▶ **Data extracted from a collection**
------------------------------------------------------------
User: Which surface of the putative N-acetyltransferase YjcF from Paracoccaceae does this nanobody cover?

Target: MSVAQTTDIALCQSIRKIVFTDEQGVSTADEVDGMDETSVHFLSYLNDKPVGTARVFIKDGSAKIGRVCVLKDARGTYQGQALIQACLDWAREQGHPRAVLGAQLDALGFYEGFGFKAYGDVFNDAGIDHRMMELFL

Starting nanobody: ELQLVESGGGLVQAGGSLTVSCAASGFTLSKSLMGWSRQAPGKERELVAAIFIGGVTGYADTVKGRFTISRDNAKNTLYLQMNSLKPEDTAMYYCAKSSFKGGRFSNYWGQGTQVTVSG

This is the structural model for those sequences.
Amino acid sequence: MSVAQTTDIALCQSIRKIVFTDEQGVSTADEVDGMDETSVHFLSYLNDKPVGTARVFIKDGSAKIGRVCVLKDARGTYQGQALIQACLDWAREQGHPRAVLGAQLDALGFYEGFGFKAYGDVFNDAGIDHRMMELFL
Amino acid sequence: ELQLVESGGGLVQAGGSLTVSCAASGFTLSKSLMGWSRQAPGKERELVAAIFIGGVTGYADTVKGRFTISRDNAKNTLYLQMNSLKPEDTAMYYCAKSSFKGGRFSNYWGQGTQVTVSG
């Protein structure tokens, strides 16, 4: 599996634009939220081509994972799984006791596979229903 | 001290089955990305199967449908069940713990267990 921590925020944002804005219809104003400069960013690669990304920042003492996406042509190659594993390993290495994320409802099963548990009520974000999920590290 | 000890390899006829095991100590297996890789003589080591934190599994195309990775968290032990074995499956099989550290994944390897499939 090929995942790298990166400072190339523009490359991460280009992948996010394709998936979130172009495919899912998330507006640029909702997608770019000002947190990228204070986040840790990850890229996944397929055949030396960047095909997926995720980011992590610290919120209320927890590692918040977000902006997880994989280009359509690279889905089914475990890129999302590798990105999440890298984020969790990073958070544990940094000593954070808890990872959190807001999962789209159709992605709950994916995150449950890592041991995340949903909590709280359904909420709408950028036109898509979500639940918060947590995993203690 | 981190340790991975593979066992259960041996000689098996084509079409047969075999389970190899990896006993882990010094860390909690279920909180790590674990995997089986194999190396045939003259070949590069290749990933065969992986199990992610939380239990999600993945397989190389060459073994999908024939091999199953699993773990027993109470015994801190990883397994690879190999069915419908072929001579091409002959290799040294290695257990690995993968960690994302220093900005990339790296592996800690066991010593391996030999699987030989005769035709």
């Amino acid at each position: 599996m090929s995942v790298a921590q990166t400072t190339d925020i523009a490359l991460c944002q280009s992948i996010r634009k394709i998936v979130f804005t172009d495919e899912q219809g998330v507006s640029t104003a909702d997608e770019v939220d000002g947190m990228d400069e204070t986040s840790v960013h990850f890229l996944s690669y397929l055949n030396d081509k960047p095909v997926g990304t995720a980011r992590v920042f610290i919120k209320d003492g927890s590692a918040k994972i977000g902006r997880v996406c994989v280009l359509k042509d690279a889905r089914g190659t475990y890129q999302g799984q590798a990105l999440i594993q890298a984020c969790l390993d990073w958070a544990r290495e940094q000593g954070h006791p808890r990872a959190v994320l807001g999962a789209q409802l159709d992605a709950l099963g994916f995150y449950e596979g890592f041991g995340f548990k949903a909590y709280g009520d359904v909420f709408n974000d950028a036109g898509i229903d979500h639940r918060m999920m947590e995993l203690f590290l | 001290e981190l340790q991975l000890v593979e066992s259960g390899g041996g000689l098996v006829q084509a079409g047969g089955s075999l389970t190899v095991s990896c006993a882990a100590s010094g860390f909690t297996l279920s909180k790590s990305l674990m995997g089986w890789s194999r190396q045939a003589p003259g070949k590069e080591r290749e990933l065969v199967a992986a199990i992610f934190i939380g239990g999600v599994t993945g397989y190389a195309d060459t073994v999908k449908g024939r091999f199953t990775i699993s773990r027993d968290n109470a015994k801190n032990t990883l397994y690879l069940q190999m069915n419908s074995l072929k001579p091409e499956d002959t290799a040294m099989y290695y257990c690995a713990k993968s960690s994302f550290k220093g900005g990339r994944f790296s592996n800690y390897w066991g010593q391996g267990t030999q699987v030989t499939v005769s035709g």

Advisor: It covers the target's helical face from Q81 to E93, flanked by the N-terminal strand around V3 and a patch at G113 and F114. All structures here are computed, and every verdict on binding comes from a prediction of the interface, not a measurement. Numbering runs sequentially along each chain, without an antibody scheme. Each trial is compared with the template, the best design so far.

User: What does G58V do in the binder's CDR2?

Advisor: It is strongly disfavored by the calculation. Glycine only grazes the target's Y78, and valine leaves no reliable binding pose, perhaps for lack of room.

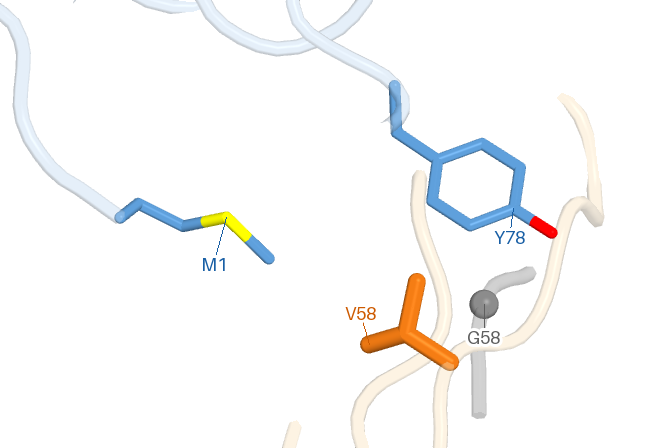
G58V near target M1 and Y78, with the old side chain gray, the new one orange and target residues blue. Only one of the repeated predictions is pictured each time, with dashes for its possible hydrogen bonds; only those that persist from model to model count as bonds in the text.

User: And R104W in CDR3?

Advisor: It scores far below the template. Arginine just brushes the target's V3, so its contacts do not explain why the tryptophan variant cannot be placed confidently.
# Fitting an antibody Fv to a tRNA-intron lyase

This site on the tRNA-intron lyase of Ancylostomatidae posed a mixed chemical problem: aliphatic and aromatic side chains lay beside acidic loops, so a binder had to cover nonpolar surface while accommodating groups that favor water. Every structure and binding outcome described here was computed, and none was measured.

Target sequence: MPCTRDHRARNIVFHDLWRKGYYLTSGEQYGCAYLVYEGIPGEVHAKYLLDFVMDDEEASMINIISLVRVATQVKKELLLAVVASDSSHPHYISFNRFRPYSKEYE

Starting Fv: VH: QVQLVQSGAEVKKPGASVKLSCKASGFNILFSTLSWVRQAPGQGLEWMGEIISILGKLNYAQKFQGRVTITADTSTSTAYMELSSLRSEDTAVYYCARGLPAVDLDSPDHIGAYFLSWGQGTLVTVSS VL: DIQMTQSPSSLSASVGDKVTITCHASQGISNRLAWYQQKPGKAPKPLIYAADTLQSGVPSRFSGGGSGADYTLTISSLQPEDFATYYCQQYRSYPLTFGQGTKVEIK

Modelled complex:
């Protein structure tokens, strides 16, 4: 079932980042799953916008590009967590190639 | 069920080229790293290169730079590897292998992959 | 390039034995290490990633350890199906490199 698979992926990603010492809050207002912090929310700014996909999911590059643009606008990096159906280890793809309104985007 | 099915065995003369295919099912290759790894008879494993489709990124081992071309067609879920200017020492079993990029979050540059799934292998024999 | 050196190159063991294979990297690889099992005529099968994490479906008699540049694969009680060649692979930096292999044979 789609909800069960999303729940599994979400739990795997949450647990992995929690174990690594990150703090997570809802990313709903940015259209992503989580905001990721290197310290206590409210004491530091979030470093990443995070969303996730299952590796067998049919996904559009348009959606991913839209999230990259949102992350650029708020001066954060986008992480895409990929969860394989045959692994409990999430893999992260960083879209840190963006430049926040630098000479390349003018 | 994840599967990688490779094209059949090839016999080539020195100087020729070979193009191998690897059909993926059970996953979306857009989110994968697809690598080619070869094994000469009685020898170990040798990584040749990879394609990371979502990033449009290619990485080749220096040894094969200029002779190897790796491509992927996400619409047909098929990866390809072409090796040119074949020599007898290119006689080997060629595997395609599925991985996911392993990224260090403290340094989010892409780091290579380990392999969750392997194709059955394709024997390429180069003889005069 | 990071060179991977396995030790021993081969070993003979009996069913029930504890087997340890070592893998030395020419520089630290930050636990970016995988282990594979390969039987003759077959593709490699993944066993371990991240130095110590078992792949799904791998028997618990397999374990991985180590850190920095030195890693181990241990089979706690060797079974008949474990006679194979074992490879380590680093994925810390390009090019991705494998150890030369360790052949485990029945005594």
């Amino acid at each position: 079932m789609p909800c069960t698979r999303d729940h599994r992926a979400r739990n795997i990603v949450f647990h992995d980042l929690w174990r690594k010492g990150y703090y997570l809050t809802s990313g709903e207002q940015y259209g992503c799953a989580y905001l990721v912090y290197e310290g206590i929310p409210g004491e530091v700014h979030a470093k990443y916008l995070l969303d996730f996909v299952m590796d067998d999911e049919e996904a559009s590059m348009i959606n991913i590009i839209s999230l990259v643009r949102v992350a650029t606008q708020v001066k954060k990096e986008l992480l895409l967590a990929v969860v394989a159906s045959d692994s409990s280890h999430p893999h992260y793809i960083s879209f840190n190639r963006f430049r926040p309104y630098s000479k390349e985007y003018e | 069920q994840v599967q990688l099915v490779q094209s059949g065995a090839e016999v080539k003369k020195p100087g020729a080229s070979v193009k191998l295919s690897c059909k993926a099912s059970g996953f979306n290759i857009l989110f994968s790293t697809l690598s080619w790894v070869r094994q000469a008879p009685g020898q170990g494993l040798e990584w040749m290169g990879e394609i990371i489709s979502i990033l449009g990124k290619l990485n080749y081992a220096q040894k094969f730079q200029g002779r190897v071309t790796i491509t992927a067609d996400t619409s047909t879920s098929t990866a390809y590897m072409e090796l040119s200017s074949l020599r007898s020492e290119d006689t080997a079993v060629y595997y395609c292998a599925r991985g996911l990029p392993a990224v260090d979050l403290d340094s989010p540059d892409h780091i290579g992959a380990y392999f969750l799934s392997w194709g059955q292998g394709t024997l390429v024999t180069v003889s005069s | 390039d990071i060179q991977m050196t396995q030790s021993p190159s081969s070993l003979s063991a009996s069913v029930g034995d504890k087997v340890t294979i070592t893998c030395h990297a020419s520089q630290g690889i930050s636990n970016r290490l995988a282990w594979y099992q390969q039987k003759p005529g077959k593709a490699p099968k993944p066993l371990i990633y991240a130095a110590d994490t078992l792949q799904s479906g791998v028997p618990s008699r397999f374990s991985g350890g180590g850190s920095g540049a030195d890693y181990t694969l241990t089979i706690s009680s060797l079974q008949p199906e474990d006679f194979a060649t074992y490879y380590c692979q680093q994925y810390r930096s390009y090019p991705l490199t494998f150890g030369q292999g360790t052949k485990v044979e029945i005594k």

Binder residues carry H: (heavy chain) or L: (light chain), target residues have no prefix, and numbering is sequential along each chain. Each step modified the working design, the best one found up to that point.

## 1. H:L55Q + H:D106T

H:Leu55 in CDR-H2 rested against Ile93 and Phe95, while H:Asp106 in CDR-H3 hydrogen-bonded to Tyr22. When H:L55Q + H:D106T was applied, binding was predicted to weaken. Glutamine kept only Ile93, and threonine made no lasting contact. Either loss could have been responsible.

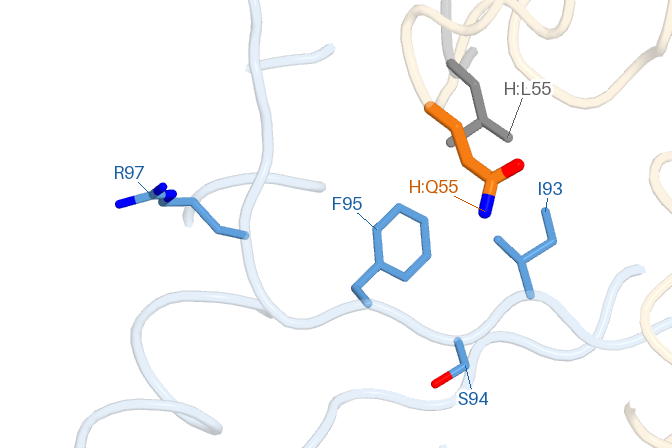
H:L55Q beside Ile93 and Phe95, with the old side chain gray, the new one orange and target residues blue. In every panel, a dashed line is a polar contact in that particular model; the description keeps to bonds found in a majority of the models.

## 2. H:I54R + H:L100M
------------------------------------------------------------
Repeat every line exactly, starting with the first line of the entries, and stop once the line containing "This is the" has been given.

User: Which surface of the putative N-acetyltransferase YjcF from Paracoccaceae does this nanobody cover?

Target: MSVAQTTDIALCQSIRKIVFTDEQGVSTADEVDGMDETSVHFLSYLNDKPVGTARVFIKDGSAKIGRVCVLKDARGTYQGQALIQACLDWAREQGHPRAVLGAQLDALGFYEGFGFKAYGDVFNDAGIDHRMMELFL

Starting nanobody: ELQLVESGGGLVQAGGSLTVSCAASGFTLSKSLMGWSRQAPGKERELVAAIFIGGVTGYADTVKGRFTISRDNAKNTLYLQMNSLKPEDTAMYYCAKSSFKGGRFSNYWGQGTQVTVSG

This is the structural model for those sequences.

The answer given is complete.